В руке у Альвеара было пенсне, и он разглядывал Скали в пенсне с тем настойчивым вниманием, с которым всматриваются в нечто диковинное. Старик был выше его на целую голову.
— Вы удивлены? — спросил Скали.
— Я всегда удивляюсь, когда вижу мыслящего человека в таком… наряде.
Скали был в военной форме. Слишком длинные брюки, очки. На низком столике перед просторными кожаными креслами бутылка коньяка, полная рюмка, раскрытые книги. Альвеар вышел из комнаты — ступал он очень грузно, словно ногам было не под силу нести тяжесть торса, — вернулся со второй рюмкой.
— Нет, спасибо, — сказал Скали.
Ставни были закрыты, но он все равно слышал топот бегущих и дальний аккордеон.
— Зря, коньяк из Хереса очень хорош и не уступает шарантскому. Хотите чего-нибудь другого?

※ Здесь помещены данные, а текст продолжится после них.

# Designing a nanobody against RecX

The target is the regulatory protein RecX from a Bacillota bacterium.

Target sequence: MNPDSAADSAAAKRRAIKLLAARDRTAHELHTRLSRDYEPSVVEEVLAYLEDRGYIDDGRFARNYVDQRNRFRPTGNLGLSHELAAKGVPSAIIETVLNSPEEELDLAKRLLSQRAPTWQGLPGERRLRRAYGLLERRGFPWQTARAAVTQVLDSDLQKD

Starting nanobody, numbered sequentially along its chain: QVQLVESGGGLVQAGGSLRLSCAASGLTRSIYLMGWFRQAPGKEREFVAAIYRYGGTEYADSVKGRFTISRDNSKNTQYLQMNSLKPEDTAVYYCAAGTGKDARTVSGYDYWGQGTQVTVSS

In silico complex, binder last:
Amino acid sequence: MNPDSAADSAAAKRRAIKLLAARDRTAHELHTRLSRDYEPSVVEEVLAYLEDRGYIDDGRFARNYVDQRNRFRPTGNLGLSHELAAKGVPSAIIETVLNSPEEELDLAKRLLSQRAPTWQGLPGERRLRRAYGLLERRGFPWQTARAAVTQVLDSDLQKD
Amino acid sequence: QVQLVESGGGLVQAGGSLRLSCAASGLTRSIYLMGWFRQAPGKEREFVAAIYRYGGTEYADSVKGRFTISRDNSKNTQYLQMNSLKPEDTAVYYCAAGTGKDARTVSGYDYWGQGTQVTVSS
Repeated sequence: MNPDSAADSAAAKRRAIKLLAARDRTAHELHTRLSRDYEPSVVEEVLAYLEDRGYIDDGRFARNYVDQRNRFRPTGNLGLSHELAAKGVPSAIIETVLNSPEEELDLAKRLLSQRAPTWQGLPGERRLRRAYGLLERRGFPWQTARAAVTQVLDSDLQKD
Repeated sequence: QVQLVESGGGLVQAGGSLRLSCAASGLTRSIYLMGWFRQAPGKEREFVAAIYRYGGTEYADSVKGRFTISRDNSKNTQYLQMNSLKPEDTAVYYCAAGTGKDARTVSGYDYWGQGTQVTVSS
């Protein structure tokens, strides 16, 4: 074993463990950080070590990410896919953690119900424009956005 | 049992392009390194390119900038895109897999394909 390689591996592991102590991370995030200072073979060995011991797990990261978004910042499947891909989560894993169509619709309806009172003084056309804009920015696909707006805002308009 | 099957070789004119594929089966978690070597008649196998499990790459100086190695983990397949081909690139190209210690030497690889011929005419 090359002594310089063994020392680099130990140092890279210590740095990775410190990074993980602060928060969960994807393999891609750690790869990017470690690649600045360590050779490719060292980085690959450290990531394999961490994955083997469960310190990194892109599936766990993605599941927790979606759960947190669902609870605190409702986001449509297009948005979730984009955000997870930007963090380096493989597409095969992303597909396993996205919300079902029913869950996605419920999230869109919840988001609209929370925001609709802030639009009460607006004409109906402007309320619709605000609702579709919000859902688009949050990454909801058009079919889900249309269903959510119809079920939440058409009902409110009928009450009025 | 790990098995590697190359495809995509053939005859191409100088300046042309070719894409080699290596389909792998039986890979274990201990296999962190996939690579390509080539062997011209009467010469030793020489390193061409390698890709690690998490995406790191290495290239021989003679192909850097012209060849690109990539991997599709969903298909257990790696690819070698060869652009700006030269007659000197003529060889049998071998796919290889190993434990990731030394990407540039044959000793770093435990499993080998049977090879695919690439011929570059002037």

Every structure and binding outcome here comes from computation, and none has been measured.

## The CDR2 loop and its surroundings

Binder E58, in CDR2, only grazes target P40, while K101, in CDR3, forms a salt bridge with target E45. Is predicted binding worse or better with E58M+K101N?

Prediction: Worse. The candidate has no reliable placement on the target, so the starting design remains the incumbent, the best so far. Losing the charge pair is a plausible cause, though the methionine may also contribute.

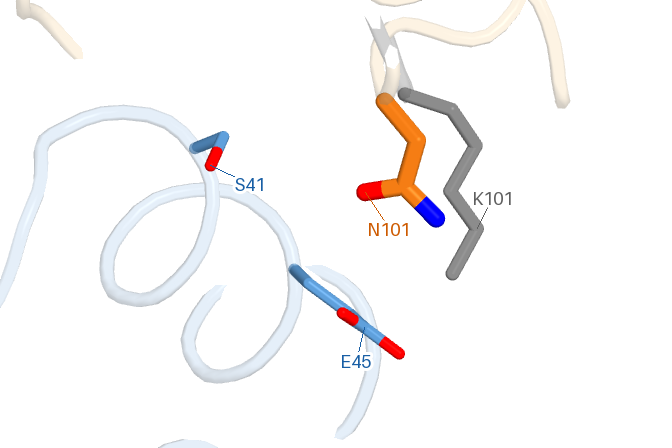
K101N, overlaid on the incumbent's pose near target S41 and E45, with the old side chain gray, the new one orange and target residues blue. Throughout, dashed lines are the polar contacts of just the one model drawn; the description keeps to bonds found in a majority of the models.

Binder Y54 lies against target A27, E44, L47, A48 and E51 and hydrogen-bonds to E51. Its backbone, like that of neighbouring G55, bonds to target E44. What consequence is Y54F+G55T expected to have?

— Моя машина стоит внизу, она в вашем распоряжении. Вы можете сейчас же выехать из Мадрида.
Альвеар развалился в ближайшем кресле; он был похож на старого могучего грифа: такой же симпатично крючконосый, как и сын, только облезлый. Он поднял глаза на Скали.
— С какой стати?
— Хайме попросил меня заехать за вами на обратном пути из министерства. Я возвращаюсь в Алькала-де-Энарес.